The Thin Man paused and glanced over his shoulder. “The job for my father? What job is that?”
“Oh, huh, looks like you aren’t in the loop,” Z said. “I’m sure the elder Collari has a reaso
n for that, so I’m afraid I can’t break his confidence and tell you. Professional ethics. I am sure you understand.”
“I do not,” the Thin Man said. “I’m afraid when it comes to my father, ethics do not apply. Sure, sure, we have a code within the Collari Syndicate, but that’s more about guidelines than actual rules.”
“I do not believe your father sees it that way,” Z said. She took a few more steps, her rifle perfectly straight and still, its scope sending a tiny red dot onto the back of the Thin Man’s head. “Thin Man? Gorma? Step away from the boy before you do him anymore harm.”
Kinchminch snickered.
“Something funny, Ferg?” Z asked.
“Boss lady? I suggest we blow them both away and be done with it,” Tnort said.
“I’d like that, I really would,” Z replied. “But the elder Collari didn’t hire us to kill his son.”
“He also didn’t hire us not to kill his son,” Tnort said. “Slippery slope, I know, but we are short on time.”

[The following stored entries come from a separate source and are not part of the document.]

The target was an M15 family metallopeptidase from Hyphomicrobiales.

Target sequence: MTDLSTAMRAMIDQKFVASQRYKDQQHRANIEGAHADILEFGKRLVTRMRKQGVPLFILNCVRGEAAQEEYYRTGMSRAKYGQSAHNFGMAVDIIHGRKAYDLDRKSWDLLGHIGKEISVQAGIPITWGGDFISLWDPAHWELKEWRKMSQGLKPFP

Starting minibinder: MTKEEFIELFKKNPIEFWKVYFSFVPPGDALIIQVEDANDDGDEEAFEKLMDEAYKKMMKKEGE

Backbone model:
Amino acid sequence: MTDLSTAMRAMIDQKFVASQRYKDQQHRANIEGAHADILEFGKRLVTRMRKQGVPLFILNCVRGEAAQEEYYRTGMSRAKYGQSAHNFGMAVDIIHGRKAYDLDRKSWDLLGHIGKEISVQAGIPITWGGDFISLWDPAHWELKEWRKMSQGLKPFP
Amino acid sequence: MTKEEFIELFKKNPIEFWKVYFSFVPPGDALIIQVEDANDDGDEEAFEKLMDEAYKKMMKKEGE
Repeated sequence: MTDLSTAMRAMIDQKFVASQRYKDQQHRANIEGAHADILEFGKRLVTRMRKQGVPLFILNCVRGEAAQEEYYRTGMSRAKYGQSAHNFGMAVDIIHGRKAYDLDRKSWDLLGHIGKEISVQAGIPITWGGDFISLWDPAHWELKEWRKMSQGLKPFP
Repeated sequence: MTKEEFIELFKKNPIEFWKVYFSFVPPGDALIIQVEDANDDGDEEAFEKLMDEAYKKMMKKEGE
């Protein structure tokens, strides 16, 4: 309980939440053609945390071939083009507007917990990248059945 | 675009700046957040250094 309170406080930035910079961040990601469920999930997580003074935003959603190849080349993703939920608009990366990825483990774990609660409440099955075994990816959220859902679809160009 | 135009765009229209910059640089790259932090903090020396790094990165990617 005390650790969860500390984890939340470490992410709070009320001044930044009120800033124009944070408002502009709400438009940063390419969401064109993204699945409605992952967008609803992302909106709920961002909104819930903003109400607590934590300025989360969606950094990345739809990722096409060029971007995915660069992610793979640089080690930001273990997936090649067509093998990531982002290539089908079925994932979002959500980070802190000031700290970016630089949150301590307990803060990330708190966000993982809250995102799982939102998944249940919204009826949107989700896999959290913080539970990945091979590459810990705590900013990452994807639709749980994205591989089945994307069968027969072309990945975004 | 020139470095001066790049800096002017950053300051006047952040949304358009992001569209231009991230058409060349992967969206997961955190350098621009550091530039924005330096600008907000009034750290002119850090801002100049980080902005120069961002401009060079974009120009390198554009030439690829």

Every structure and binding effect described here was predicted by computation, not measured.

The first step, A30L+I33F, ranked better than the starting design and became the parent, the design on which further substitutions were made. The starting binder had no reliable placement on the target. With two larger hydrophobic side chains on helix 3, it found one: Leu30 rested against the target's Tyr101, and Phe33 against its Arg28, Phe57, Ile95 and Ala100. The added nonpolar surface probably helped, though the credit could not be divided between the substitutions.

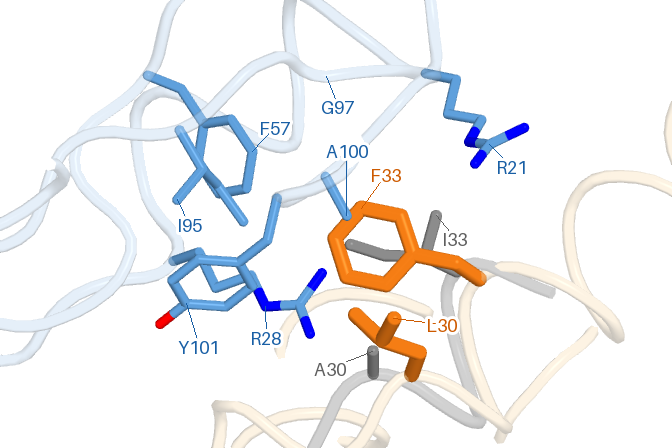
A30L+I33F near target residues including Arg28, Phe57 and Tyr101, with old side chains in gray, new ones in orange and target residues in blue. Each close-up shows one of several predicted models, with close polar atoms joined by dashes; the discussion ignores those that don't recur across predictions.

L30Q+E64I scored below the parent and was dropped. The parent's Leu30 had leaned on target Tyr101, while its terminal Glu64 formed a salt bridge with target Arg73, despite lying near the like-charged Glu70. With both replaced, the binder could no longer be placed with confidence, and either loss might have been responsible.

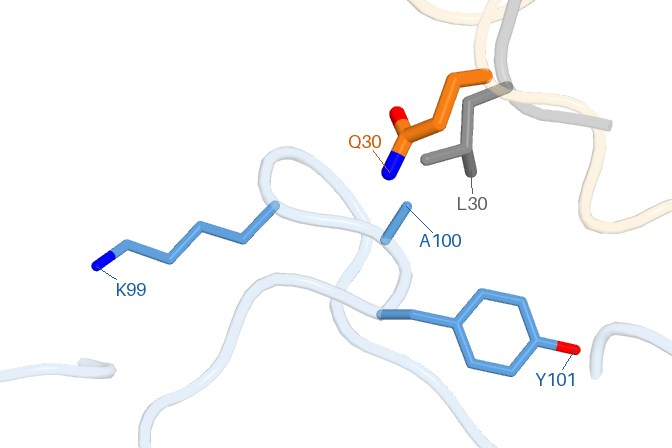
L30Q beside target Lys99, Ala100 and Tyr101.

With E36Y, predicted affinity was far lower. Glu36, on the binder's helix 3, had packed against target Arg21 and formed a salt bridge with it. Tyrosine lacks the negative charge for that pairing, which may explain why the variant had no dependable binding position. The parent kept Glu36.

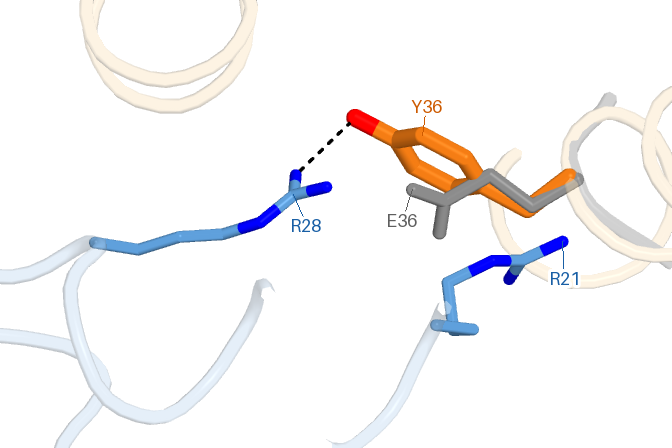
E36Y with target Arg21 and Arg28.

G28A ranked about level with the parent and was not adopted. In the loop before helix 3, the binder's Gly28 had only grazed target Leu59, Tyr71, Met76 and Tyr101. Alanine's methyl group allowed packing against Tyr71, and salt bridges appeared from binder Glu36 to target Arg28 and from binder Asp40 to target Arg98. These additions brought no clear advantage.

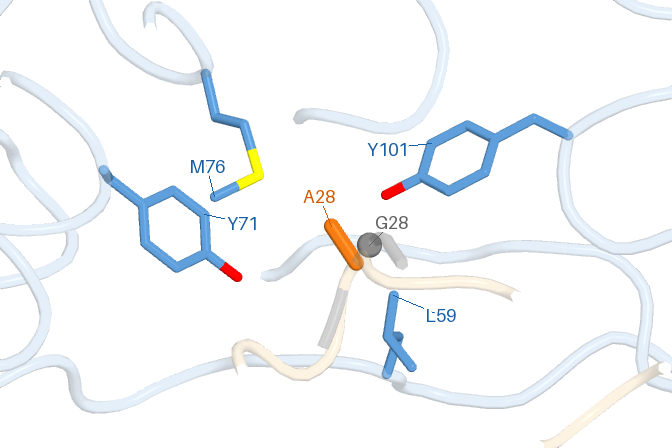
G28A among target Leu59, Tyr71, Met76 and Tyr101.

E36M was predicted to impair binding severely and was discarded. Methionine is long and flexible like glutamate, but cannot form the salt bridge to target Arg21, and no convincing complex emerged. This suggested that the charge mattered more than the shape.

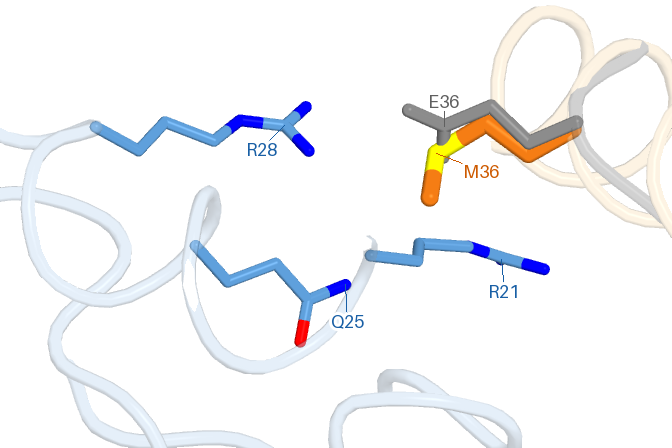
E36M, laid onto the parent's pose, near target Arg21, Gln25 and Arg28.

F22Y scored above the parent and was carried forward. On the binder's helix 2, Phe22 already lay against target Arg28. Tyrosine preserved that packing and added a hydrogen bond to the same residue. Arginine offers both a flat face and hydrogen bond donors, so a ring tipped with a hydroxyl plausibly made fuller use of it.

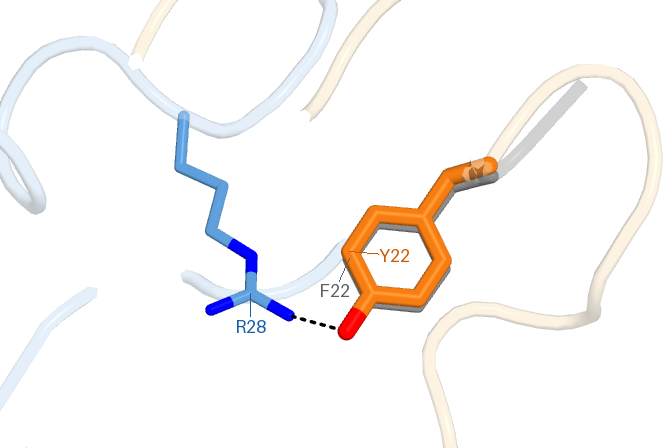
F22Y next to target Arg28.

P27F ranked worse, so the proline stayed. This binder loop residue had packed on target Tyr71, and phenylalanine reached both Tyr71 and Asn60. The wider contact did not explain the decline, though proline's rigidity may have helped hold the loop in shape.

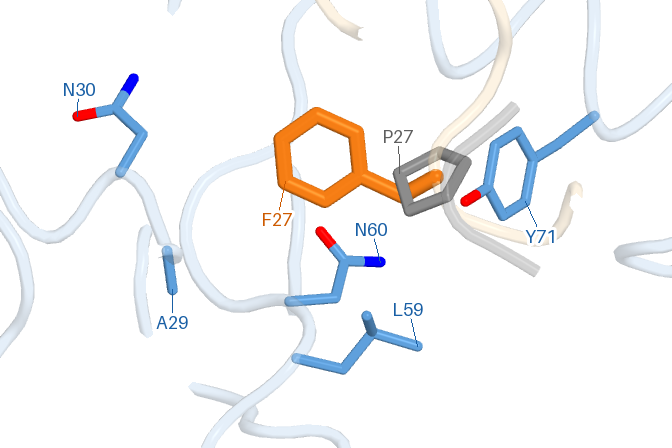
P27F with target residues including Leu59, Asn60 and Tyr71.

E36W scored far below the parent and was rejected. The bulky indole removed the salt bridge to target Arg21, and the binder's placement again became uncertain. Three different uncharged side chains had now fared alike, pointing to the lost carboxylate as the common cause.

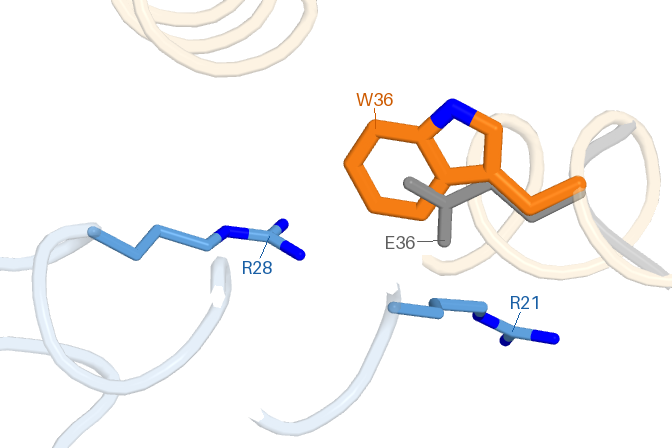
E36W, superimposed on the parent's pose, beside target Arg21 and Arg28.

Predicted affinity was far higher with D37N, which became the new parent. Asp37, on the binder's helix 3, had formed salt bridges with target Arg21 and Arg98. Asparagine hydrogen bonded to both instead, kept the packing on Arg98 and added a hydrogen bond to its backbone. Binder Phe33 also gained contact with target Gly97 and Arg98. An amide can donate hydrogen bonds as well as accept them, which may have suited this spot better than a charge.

“You see the rock and hard place I’m stuck between?” Z asked.
The Thin Man looked back at her again and squinted as the laser dot hit him in the eye. “Ow. Stop that. Z Gon, dear, it looks like you are stuck between ugly right now. Why in the galaxy would you choose a Skrang skin to take? Makes me shudder just thinking about it.”
“Did you just call me dear?” Z asked. Her lizard brow dropped a couple inches and her tongue darted out fast then back in. “You did not just call me dear. You have got some set of skinny balls on you, Thin Man, to call me dear.”
“Ah! There we have it!” the Thin Man said, ignoring Z. He held up the micro-tweezers and squinted at the almost imperceptible thing that was held between their tiny tips. “Everything I could ask for is right here on a just a few hundred nanoparticles. How delightful!”
“What is that? What do you have?” Z asked. She craned her head and looked past him. “Is the boy dead? Sheezus and the Eight Million Gods, Thin Man! Did you kill the kid to get that out of him?”
“What? No,” the Thin Man said. “He was dead long before I ripped out his eye and started digging around in his bloody socket. Right, Kinchminch?”